Along with that stability came an old-boys network. Corporate chieftains moved in the same social circles, frequented the same clubs, and served on the same civic and corporate boards. Indeed, a decade ago, the Chicago area had the most interconnected corporate boards of any metro area in the nation, according to a Crain’s Chicago Business study. (Twenty local executives sat on the boards of at least three of the area’s 94 biggest public companies.)

So you may have been startled to see local CEOs suddenly dropping like characters in an Agatha Christie whodunit. In little more than a year, seven of the metro area’s 16 largest public companies by revenue—Archer Daniels Midland, Baxter, Boeing, Kraft Heinz, McDonald’s, United Continental Holdings, and Walgreens Boots Alliance—have replaced their CEOs. Most of the newcomers have few, if any, deep ties to Chicago; most weren’t born in the United States (see “Welcome, Foreigners,” below).

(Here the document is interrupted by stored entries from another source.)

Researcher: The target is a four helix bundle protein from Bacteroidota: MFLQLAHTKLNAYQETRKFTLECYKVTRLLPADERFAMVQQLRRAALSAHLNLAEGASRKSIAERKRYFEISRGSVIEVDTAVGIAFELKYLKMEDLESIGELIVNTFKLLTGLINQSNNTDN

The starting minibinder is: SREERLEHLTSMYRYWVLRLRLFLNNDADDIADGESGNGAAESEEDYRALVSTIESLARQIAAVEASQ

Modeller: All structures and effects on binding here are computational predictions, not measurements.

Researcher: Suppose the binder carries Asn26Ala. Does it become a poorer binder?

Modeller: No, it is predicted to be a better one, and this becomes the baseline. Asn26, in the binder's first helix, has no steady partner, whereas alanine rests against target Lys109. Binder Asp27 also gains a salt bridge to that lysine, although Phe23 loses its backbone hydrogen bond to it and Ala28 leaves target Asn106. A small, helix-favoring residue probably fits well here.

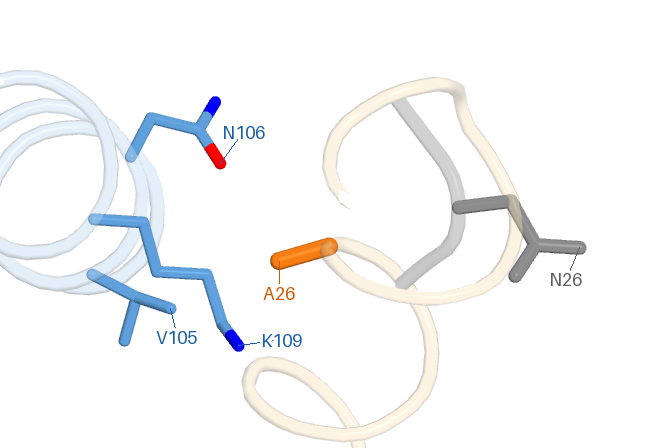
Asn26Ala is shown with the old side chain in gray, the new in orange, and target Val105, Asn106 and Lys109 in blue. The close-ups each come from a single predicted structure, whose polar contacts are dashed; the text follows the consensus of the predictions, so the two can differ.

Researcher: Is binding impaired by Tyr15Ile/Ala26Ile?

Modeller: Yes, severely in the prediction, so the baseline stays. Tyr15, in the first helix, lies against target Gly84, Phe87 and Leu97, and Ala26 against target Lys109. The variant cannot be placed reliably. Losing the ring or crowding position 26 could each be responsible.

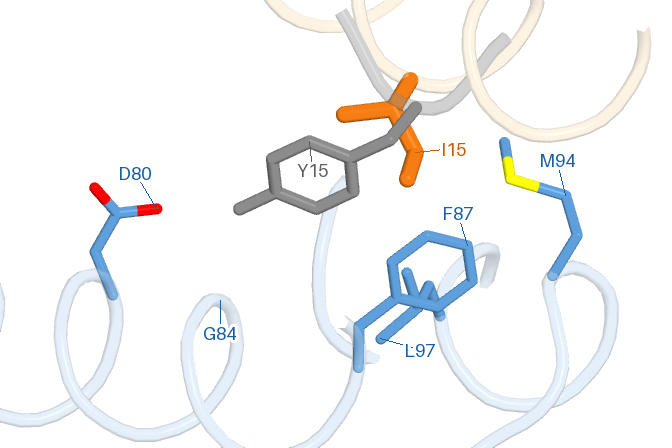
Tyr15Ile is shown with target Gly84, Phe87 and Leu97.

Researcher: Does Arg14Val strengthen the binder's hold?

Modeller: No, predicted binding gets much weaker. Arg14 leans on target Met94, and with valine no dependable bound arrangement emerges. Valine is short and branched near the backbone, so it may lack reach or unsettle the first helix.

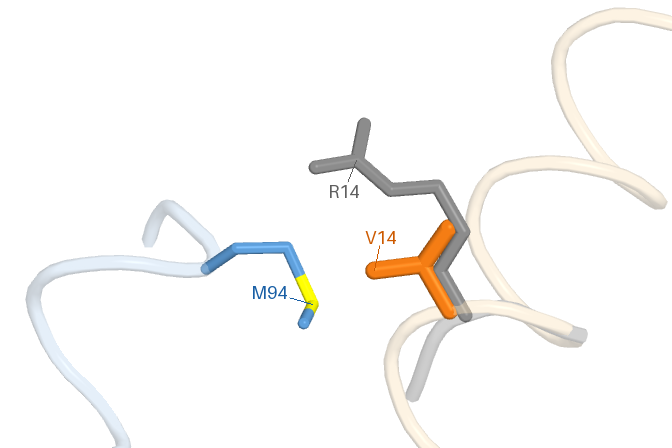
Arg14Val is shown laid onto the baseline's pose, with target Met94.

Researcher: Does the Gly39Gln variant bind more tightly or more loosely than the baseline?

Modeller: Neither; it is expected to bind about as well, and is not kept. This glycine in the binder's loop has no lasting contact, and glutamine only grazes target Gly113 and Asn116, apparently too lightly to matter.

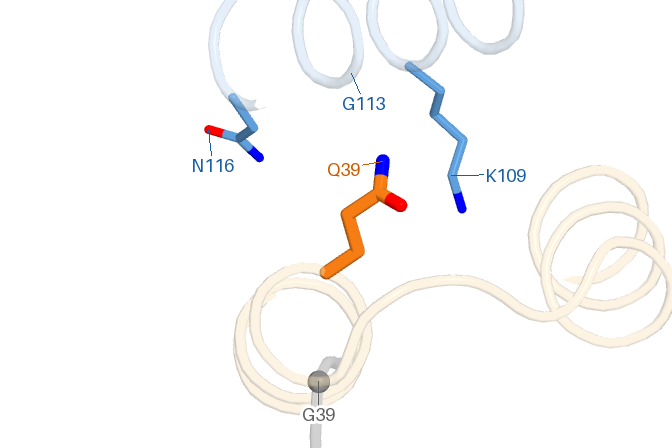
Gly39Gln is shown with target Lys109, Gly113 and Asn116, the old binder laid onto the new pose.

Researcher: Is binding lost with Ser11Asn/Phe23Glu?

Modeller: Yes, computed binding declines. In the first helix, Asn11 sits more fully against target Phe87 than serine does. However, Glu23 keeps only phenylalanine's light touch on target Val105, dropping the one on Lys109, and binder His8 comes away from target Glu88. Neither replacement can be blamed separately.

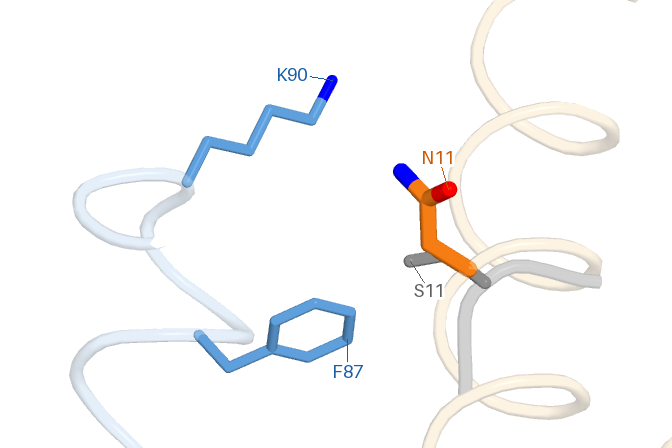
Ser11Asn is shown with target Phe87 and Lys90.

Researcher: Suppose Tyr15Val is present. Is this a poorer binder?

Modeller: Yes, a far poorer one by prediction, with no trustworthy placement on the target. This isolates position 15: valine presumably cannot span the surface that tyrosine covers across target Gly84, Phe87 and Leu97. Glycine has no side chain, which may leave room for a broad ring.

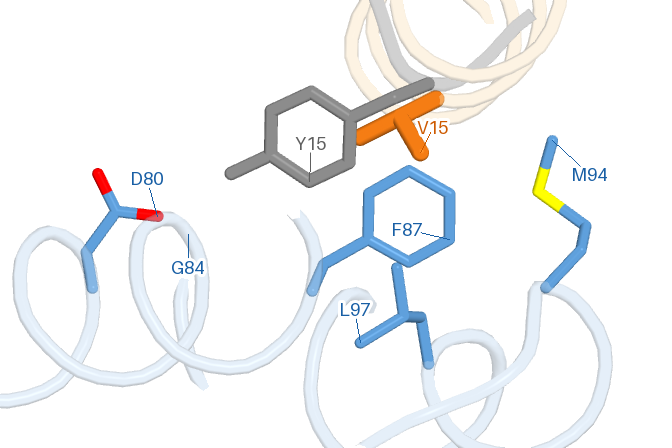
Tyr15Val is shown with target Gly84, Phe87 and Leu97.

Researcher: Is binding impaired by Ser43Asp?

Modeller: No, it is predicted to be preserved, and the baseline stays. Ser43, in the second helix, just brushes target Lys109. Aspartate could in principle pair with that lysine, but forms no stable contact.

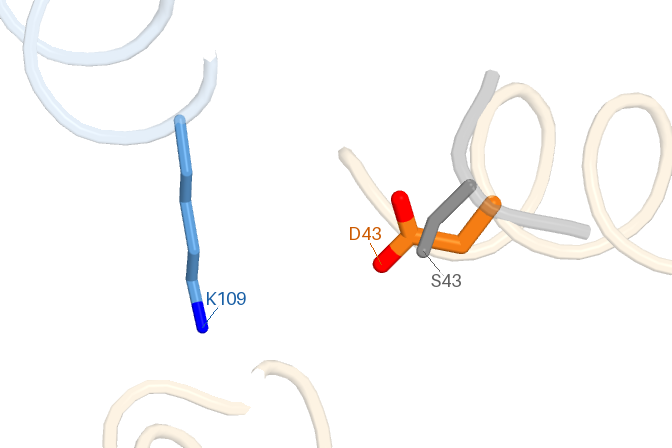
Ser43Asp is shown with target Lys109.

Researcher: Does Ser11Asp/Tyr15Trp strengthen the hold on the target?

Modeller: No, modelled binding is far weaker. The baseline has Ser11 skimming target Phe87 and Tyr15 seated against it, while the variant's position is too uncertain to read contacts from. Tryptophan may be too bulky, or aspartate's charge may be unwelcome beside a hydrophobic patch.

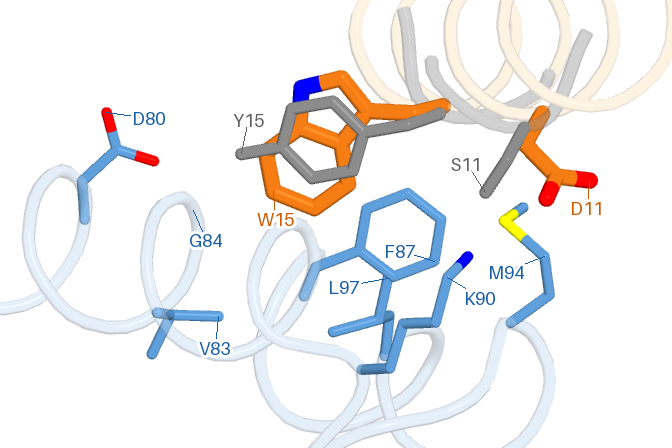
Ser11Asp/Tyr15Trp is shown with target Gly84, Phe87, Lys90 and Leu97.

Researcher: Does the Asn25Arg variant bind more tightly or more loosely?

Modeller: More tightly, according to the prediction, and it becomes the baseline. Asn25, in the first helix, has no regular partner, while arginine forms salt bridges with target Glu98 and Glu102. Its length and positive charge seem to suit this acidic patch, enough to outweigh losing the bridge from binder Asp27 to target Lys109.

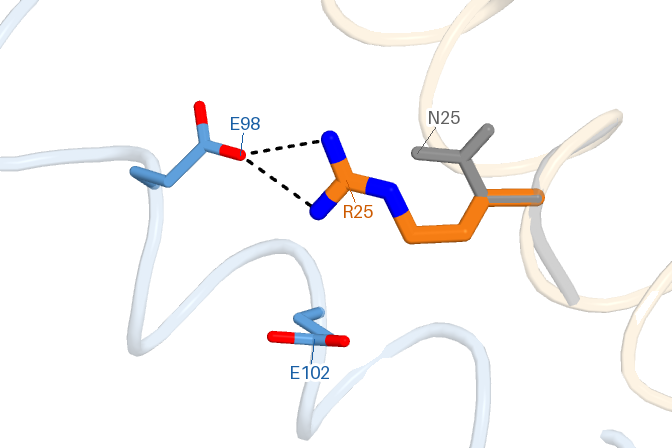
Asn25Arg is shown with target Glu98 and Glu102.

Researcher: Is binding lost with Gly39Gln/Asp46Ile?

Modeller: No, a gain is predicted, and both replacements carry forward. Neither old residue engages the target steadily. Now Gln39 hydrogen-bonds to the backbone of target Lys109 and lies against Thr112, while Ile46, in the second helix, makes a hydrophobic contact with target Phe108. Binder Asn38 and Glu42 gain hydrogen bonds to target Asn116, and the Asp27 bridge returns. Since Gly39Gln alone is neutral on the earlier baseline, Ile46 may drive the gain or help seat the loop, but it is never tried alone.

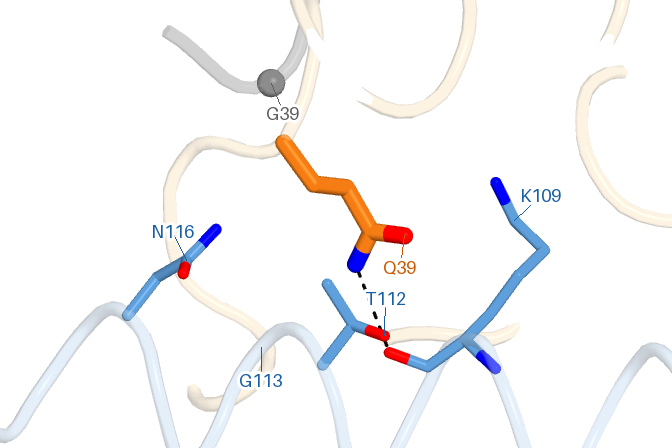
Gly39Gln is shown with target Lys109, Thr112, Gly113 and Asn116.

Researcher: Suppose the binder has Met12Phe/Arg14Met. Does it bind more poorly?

Is all this leadership change a fluke, or something more? And what, if anything, does it mean for the city?

 

First let’s look at the seven companies in question. Two of them, ADM and Boeing, engineered well-planned, garden-variety transitions for long-tenured CEOs who were retiring. Juan Luciano, an Argentine who had been ADM’s highly regarded chief operating officer, picked up the baton from Patricia Woertz in January 2015. Dennis Muilenburg, a Boeing insider with a reputation for both innovation and cost containment, succeeded 10-year vet James McNerney Jr. last July.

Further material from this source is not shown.